A skilled therapist knows how to meet you exactly where you are. They know that ambivalence is a normal part of the process, not an obstacle to it. They’re trained to work with your pace, your comfort level, and your unique needs.
You can start by saying: “I’m not sure I’m ready for this,” and that’s a perfectly valid beginning. You can say: “I’m scared about what might come up,” and that becomes part of what you work on together. You can admit: “I don’t know how to do this,” and that honesty becomes the foundation of the work.

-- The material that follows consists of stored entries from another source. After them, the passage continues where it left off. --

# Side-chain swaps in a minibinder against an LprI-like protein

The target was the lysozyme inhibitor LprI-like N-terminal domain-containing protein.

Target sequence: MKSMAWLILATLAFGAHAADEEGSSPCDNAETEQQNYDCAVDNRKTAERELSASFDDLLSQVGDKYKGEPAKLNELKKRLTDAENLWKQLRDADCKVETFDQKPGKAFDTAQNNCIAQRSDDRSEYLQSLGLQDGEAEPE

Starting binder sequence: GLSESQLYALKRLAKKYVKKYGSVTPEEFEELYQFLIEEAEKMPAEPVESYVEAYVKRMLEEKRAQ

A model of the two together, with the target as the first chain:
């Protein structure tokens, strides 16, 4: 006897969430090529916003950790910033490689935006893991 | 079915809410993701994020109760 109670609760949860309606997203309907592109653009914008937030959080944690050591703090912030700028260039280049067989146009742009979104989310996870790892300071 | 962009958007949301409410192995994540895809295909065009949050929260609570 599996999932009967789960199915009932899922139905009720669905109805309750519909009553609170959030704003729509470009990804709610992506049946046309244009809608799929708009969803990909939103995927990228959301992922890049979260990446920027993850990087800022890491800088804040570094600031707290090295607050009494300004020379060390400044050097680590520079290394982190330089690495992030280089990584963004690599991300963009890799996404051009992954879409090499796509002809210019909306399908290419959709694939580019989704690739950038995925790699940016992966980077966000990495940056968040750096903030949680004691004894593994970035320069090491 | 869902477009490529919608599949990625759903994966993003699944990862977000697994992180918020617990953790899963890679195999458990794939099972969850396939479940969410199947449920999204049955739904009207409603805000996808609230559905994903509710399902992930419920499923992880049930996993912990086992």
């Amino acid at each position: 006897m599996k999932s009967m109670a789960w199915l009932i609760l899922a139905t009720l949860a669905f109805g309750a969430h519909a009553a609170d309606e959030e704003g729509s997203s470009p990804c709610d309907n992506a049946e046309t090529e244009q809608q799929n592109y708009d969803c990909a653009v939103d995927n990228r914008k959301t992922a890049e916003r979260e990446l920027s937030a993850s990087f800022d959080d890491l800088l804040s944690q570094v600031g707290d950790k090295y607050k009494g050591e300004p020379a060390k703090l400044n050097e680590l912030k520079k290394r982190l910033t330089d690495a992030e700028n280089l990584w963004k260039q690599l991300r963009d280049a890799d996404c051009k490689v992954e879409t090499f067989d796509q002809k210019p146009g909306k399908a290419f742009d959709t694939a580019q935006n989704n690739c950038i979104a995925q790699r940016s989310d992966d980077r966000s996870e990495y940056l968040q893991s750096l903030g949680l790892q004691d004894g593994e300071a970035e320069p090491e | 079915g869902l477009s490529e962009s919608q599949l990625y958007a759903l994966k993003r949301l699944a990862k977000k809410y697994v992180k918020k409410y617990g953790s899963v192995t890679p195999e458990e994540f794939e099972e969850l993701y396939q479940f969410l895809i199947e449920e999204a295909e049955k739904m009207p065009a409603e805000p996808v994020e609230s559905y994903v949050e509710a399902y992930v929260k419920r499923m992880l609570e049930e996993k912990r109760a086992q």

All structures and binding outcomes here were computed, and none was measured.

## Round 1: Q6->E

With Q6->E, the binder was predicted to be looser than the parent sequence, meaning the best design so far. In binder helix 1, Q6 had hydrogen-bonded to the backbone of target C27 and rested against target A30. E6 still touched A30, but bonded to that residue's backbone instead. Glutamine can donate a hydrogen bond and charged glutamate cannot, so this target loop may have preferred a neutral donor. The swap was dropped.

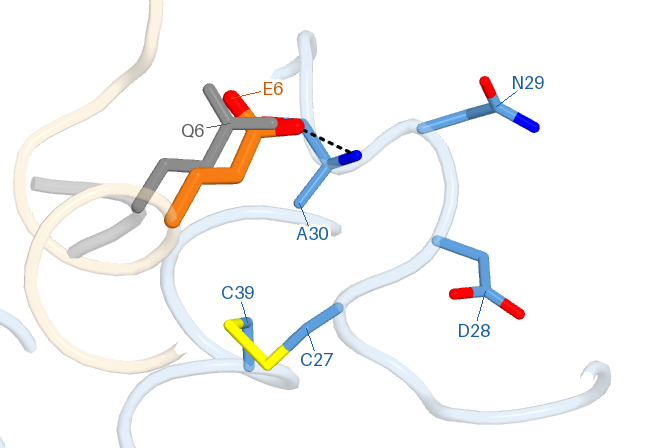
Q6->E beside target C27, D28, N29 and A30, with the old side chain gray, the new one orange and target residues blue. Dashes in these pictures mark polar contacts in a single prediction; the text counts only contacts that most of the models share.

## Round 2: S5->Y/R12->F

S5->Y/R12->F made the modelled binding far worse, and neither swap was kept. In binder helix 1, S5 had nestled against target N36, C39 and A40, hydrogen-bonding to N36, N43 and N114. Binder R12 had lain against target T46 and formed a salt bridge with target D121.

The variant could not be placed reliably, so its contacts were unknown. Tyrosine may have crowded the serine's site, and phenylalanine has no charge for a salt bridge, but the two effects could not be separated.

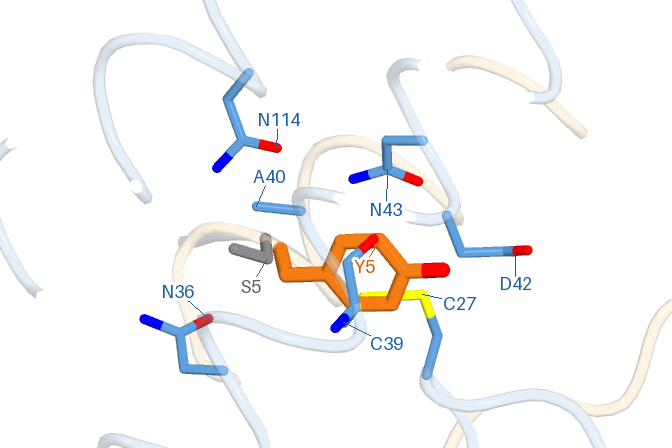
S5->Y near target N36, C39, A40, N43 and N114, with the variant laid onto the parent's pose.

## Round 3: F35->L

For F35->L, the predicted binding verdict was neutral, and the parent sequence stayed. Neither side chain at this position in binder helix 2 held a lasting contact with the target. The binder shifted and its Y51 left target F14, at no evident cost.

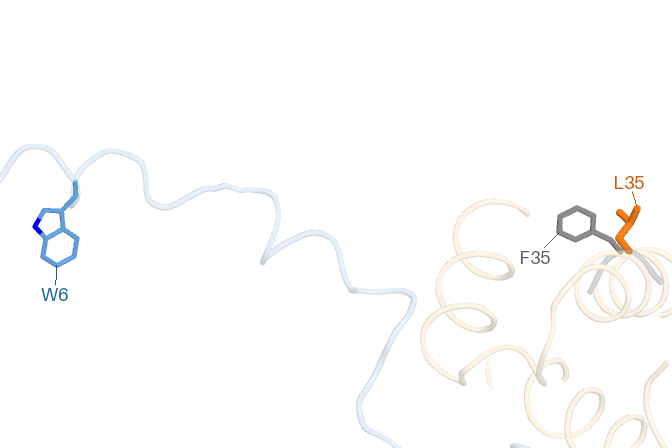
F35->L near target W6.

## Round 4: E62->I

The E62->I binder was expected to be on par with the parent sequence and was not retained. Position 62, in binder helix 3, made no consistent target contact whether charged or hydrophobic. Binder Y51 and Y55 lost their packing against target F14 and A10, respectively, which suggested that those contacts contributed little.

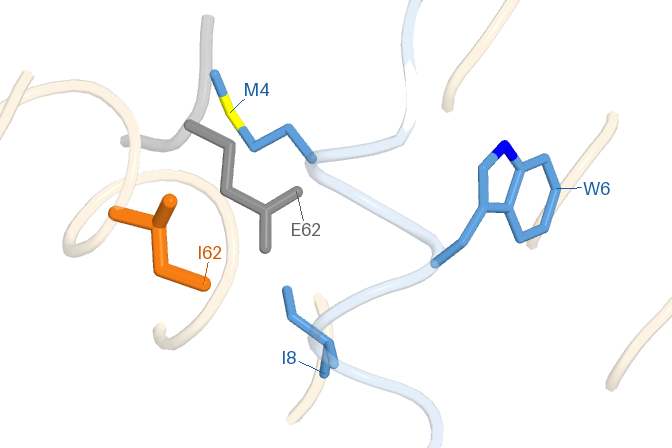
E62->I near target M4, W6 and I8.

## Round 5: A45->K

There’s no script you need to follow. No required level of readiness. No threshold of certainty you need to cross before you’re “allowed” to seek support.
Small Steps Count
You don’t have to dive into the deepest parts of your experience right away. Therapy can start small:
- Just making the initial call or sending the first message
- Showing up for one session to see how it feels
- Talking about surface-level concerns before deeper ones
- Setting boundaries about what you’re ready to discuss
- Taking breaks when things feel too intense
Many people find that once they take that first small step, the next ones come a little easier. Not because they suddenly feel “ready,” but because they discover that sharing the load, even a little bit, brings its own kind of relief.

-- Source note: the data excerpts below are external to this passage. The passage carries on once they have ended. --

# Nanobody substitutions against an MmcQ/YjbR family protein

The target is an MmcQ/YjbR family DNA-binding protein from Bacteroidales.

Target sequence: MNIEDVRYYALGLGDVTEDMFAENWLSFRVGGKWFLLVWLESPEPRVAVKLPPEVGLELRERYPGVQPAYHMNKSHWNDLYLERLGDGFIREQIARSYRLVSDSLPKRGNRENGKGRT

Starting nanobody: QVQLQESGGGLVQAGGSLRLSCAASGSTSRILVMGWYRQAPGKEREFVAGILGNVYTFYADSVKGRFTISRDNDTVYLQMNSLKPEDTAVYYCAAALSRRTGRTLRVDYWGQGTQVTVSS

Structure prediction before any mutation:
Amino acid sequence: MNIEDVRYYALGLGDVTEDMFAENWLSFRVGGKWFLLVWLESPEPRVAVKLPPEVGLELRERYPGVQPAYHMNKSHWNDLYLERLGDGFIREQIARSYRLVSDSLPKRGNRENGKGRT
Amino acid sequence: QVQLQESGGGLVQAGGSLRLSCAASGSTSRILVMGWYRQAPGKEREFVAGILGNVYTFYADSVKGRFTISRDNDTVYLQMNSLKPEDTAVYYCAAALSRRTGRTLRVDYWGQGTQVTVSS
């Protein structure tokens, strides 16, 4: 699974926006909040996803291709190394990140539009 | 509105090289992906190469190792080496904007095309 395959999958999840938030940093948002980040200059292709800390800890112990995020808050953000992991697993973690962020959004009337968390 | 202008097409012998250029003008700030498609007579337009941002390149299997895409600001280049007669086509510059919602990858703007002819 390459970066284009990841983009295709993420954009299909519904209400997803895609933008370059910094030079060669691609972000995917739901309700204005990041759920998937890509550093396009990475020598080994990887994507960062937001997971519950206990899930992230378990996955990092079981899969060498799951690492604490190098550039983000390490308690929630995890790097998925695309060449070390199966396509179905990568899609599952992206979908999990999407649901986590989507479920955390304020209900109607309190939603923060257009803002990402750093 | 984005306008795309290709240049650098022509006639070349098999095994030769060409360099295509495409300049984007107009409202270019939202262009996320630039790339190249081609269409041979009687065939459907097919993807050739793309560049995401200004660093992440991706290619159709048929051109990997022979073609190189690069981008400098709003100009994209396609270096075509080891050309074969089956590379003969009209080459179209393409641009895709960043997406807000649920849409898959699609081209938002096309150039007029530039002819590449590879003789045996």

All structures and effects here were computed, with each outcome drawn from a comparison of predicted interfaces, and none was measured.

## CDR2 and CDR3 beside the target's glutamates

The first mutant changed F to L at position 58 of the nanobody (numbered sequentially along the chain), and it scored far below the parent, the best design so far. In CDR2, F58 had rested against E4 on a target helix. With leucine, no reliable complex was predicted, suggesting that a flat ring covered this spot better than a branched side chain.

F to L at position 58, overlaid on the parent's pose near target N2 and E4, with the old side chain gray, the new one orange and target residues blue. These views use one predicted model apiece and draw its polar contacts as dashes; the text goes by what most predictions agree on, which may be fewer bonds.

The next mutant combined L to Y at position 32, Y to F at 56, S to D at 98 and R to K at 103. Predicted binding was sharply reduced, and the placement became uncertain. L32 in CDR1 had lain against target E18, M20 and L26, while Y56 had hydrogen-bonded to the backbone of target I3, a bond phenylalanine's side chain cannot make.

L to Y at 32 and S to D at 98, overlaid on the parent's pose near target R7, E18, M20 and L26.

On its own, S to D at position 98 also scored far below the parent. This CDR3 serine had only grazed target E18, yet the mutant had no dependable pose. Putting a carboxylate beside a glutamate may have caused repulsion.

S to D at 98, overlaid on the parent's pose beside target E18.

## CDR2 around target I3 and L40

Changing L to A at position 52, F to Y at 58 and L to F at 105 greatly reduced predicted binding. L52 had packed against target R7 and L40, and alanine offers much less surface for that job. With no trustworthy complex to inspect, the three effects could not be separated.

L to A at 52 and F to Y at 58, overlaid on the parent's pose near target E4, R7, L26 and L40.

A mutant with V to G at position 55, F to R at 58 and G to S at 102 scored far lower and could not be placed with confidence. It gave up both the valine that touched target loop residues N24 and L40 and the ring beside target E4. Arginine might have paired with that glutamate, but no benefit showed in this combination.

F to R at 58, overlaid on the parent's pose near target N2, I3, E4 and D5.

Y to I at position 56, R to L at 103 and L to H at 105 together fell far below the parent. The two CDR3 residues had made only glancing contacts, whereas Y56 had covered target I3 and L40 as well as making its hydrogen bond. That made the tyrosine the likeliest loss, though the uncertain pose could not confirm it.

As one client put it: “I thought I needed to feel brave to start therapy. But starting therapy is what helped me feel brave.”

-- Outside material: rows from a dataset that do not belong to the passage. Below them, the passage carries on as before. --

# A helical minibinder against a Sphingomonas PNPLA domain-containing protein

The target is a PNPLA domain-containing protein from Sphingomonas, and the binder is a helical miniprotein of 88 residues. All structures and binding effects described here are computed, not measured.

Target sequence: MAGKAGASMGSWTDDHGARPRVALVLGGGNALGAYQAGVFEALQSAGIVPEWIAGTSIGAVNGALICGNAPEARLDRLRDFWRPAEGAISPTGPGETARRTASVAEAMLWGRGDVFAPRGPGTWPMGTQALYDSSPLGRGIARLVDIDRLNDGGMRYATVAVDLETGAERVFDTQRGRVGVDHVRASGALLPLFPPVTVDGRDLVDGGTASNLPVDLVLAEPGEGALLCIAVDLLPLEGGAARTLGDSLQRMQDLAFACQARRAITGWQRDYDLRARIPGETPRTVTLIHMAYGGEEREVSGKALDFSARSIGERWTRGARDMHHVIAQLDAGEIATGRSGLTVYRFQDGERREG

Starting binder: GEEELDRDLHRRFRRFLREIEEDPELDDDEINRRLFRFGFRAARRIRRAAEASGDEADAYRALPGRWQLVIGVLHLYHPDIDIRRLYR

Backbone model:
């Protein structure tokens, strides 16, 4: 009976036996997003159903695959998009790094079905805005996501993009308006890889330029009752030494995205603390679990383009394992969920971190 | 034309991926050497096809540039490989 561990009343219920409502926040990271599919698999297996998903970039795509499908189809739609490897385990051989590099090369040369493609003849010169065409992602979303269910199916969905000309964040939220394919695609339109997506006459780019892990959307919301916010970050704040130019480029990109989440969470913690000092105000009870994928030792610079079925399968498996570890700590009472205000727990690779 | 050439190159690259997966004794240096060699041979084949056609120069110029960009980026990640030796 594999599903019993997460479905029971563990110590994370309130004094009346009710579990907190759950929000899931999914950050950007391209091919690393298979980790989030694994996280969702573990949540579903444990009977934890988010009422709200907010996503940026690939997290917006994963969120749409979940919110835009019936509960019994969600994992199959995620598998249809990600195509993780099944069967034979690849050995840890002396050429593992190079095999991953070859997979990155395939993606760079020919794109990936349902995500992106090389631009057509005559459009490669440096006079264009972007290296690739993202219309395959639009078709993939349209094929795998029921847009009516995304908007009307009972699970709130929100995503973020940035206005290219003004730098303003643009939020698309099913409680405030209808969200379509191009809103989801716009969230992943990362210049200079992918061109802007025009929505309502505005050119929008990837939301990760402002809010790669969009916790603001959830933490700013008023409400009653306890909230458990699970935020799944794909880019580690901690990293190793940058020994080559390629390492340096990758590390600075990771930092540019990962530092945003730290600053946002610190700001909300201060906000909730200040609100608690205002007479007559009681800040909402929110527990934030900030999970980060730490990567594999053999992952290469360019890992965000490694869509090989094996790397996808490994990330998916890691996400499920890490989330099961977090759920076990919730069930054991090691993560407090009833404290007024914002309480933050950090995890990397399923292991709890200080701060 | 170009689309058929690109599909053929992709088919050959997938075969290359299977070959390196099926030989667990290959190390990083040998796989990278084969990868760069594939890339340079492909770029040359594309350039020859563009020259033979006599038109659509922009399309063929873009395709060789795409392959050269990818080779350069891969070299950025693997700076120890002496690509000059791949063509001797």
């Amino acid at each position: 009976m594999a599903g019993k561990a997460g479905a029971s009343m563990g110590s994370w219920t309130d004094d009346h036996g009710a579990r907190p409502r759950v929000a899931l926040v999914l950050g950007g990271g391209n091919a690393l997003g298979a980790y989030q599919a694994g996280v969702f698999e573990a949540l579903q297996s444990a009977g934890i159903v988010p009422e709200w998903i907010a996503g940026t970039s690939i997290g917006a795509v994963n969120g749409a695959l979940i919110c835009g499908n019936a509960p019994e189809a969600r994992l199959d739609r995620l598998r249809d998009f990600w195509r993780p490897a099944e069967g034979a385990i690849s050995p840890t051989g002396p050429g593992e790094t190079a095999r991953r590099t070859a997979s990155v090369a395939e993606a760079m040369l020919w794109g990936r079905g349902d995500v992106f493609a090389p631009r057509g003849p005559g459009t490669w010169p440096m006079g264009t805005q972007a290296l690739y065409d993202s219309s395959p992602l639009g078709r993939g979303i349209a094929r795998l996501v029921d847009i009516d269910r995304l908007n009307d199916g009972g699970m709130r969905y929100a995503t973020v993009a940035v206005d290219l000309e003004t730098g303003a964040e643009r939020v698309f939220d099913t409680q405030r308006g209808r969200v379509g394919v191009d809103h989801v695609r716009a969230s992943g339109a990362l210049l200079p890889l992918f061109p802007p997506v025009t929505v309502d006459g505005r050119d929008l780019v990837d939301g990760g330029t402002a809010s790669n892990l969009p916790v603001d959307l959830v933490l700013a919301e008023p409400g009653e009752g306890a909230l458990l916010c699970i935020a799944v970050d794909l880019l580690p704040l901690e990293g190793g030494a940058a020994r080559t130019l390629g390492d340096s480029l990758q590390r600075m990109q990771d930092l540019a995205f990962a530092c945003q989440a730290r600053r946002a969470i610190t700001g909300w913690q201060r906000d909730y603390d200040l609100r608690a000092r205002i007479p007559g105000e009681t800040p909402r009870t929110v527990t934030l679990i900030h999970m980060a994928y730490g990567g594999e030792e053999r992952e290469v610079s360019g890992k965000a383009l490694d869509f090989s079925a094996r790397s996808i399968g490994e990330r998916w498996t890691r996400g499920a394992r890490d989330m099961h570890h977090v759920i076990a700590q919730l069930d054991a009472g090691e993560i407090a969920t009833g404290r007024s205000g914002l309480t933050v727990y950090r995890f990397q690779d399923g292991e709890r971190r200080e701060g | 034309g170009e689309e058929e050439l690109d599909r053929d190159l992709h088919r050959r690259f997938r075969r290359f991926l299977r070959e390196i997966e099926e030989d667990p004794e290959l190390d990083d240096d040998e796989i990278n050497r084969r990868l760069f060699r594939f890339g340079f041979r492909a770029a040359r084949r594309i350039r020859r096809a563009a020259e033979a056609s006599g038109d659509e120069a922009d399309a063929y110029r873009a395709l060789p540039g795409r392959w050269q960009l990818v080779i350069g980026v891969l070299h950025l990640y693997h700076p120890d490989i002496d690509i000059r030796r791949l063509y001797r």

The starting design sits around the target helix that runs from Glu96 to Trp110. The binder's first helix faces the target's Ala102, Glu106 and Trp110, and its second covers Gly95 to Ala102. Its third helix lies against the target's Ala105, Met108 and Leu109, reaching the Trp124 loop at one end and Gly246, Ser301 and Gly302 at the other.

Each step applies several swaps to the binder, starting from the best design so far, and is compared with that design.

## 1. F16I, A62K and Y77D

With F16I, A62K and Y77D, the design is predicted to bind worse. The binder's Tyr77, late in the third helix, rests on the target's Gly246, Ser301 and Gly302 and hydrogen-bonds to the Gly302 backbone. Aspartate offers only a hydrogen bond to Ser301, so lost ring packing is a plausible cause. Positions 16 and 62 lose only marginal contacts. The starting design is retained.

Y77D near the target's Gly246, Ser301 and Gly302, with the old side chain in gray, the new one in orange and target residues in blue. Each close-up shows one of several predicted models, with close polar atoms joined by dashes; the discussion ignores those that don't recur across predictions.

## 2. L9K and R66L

Permission to Begin Anyway
If you’re waiting to feel ready, this is your permission to begin anyway. To reach out with all your hesitation intact. To say yes to support even while part of you wants to say no.
Your doubts can come along for the ride. Your fears about the process can be part of the conversation. Your uncertainty about whether this is the right time can be something you explore together.
What matters isn’t how ready you feel, but that you’re willing to take one small step despite not feeling ready.
Sometimes the bravest thing we can do is to admit we need someone even when everything in us wants to handle it alone. Sometimes the wisest choice is to reach out before we feel prepared to do so.
You don’t have to be ready. You just have to be here.
Not feeling ready is normal. Start where you are today.